Heart donors may no longer be needed because of advances in stem cell techniques, according to a news story in The Independent . The story suggests scientists are closer to growing replacement organs in a lab after the development of a man-made material that has enabled the growth of beating rat heart tissue from stem cells.
While this technology offers exciting possibilities it will be some time before heart donors are no longer needed, as the article might suggest. Research into growing usable human tissue is still at an early stage and the study in question was actually concerned with the development of a synthetic structure that might allow the successful growth of heart tissue, rather than growing transplantable tissue itself.
The structure tested does have physical properties that might allow beating human heart tissue to be grown, and will feature in further research. Whether or not this technology will allow the growth of usable human tissue and organs will only become apparent several years from now.
Dr George Engelmayr and colleagues from Massachusetts Institute of Technology and the Charles Stark Draper Laboratory carried out this research. The study was funded by the National Institutes of Health and NASA. It was published in the science and engineering journal Nature Materials.

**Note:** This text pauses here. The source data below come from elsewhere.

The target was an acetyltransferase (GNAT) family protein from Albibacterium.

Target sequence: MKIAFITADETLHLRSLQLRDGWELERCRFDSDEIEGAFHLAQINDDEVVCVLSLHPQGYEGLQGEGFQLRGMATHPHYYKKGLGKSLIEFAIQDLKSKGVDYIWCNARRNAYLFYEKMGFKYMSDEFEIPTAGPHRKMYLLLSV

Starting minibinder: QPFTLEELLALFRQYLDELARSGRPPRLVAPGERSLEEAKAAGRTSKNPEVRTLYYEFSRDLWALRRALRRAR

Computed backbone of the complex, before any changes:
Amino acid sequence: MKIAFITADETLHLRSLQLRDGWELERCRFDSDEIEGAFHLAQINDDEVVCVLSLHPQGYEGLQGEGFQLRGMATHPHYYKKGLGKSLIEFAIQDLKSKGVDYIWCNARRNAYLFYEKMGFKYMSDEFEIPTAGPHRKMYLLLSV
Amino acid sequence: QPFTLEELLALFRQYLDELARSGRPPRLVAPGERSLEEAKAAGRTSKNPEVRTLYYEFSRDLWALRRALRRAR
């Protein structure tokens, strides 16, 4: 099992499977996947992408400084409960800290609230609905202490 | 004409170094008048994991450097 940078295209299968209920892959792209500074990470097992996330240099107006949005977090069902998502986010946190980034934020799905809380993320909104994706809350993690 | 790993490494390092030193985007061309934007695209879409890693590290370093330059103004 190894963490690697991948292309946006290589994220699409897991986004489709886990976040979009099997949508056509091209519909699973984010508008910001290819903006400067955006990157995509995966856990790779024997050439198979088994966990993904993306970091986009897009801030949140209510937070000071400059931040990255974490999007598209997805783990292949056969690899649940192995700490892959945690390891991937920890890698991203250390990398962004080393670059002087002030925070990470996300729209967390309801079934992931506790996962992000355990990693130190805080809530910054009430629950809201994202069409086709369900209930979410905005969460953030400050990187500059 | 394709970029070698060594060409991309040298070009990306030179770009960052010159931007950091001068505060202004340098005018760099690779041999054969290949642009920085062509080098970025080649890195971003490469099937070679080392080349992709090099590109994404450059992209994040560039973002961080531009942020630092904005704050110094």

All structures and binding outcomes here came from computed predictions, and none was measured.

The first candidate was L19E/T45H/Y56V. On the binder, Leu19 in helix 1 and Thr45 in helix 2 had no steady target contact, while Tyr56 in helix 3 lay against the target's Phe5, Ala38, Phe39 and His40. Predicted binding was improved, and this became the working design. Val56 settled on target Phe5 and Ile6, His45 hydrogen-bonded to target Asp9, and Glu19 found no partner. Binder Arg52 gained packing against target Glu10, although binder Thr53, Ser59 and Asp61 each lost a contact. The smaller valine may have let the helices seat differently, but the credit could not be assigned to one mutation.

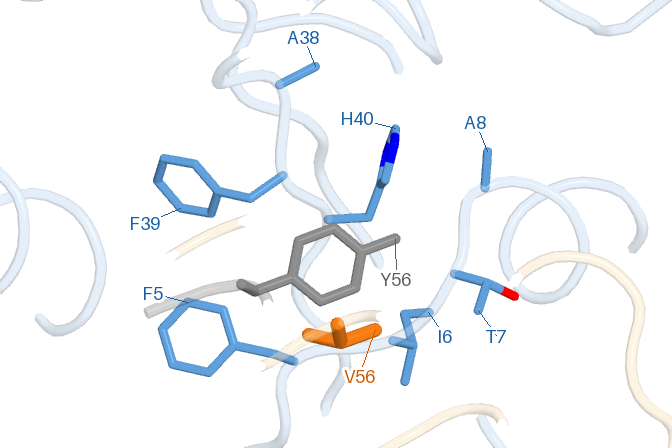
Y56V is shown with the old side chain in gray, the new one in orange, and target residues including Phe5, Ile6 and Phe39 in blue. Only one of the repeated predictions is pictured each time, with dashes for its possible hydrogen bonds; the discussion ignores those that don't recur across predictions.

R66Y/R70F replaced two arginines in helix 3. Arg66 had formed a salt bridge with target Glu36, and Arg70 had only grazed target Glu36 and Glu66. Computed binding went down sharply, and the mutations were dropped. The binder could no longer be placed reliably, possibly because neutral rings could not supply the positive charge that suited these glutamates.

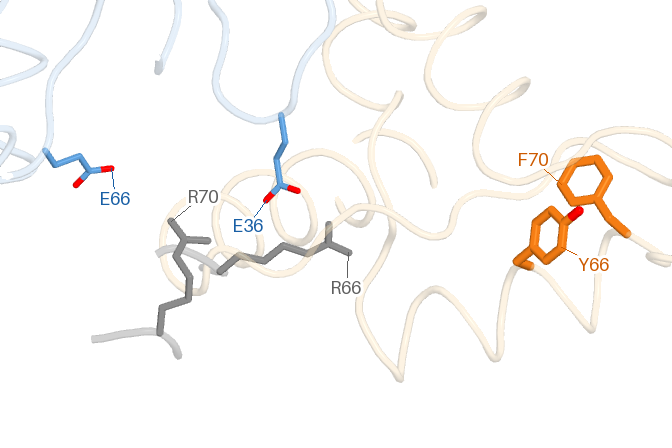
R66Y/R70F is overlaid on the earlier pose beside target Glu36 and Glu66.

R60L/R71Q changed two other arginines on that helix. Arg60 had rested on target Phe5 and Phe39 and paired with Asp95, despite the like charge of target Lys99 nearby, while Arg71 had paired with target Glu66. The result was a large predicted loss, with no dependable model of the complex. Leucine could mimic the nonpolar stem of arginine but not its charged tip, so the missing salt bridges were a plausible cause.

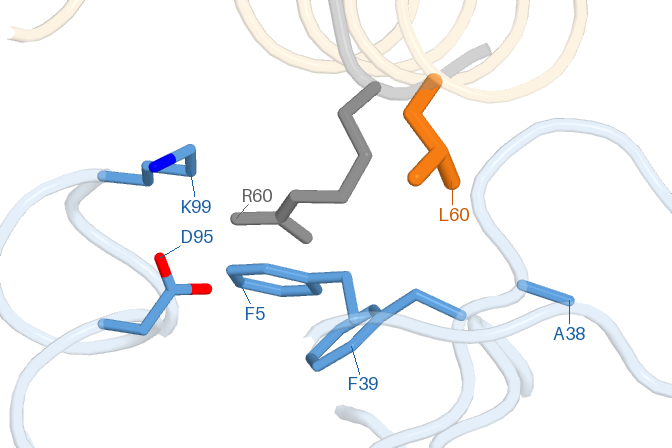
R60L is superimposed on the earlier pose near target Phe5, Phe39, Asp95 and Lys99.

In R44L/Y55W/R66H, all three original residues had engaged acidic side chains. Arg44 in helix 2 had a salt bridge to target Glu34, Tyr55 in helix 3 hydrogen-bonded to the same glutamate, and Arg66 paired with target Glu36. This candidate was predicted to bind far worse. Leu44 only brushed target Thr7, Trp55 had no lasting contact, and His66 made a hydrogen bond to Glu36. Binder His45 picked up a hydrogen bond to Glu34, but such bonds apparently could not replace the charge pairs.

This was a laboratory study in which researchers were furthering the development of a man-made structure that might be used as a framework for heart cells. Using a biodegradable polyester material called poly(glycerol sebacate) and complex fabrication techniques, researchers created a microscopic scaffold structure to support the growth of stem cells into heart tissue.

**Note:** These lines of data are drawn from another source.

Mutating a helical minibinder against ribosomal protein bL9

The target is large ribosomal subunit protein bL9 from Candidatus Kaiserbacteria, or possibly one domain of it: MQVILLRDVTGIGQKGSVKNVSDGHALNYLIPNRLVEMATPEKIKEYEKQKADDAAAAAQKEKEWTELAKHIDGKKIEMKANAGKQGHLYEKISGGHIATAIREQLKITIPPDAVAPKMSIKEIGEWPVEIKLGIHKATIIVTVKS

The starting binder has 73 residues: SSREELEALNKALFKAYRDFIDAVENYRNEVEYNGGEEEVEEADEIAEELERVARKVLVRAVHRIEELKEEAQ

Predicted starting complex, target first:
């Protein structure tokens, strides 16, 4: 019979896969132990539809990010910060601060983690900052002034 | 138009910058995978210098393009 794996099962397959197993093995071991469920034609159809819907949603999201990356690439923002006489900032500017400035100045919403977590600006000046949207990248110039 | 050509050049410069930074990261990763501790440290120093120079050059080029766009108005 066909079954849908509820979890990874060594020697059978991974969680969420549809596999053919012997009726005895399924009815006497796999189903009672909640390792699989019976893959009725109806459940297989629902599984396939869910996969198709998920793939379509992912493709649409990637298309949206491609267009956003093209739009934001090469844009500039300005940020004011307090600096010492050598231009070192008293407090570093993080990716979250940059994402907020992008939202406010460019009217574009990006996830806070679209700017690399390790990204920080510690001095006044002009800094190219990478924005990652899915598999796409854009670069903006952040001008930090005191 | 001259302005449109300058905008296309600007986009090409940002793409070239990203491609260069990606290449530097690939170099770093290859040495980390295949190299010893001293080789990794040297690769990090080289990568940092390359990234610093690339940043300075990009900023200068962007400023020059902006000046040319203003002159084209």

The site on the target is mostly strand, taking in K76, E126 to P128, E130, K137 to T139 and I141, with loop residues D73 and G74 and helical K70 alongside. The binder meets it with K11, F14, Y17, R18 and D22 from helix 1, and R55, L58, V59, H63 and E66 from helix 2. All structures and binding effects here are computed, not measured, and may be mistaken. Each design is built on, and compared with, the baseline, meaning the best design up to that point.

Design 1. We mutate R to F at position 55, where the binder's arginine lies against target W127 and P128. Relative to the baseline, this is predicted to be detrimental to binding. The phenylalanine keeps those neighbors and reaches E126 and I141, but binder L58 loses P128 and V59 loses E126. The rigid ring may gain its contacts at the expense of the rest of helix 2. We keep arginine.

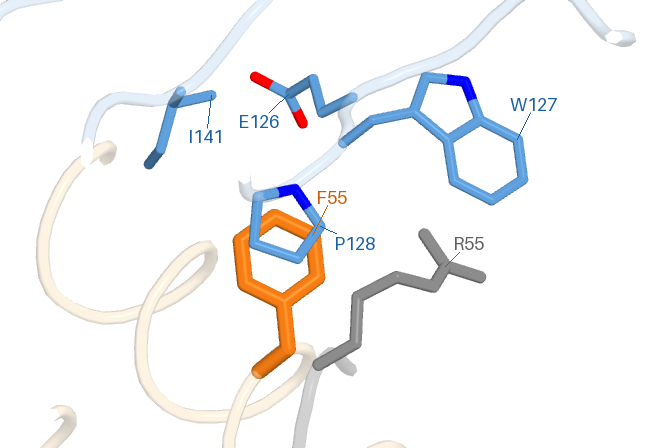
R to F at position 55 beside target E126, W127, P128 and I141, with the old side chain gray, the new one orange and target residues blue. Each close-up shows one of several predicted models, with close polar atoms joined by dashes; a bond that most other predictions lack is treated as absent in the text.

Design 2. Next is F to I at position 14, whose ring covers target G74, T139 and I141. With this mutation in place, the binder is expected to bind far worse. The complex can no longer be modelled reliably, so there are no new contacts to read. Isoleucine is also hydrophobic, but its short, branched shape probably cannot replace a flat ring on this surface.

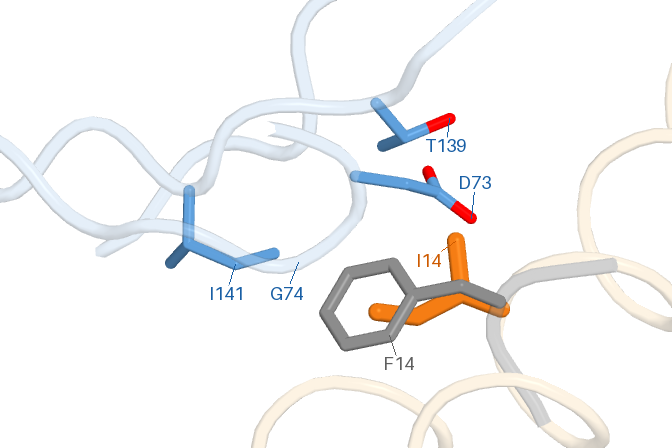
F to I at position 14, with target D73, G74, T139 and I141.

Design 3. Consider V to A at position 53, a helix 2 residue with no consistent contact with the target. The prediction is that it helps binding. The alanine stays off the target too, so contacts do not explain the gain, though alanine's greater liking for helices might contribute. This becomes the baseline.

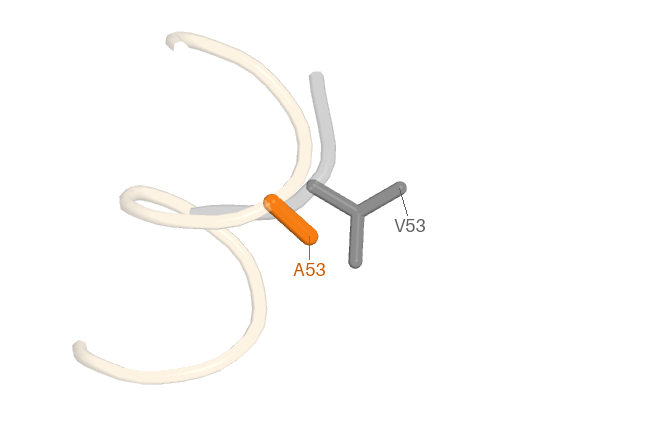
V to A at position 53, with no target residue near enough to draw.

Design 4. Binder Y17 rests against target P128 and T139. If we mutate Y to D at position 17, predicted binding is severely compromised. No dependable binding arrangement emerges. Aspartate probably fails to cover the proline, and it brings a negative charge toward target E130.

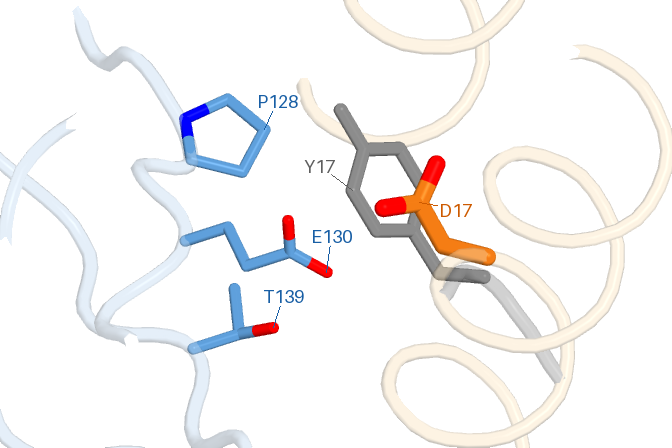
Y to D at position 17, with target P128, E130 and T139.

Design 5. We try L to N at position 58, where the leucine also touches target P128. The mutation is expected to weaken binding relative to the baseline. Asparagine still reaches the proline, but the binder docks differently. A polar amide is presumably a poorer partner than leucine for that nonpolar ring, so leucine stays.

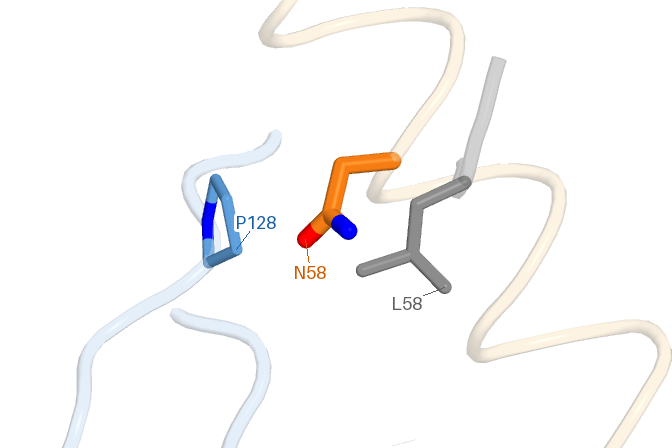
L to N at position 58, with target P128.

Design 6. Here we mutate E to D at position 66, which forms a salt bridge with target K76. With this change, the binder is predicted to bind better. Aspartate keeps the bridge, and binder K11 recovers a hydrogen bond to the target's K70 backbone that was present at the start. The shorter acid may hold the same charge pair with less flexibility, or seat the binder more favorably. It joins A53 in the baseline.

The researchers aimed to create a structure that was “biomimetic”, meaning its structure mimicked nature. The researchers created “accordion-like honeycomb scaffolds” which would mimic the structure and stretching properties of heart cells.
The specific quality the researchers were concerned with was ‘anisotropy’ which describes a substance that has different properties, such as stiffness or stretch, depending on the direction in which they’re measured. They reasoned that an anisotopic, accordion-like honeycomb structure would have similar properties to normal heart muscle and would also provide a structure to guide heart muscle fibres.
Once a scaffold had been created, it was assessed for stiffness, its anisotropic qualities and what degree of force would cause it to fail. They repeated these experiments with the scaffold under different conditions compared the results to cells from rat hearts. They also “seeded” the scaffolds with cardiac fibroblasts (connective tissue cells) followed by neonatal rat heart cells and cultured them for one week.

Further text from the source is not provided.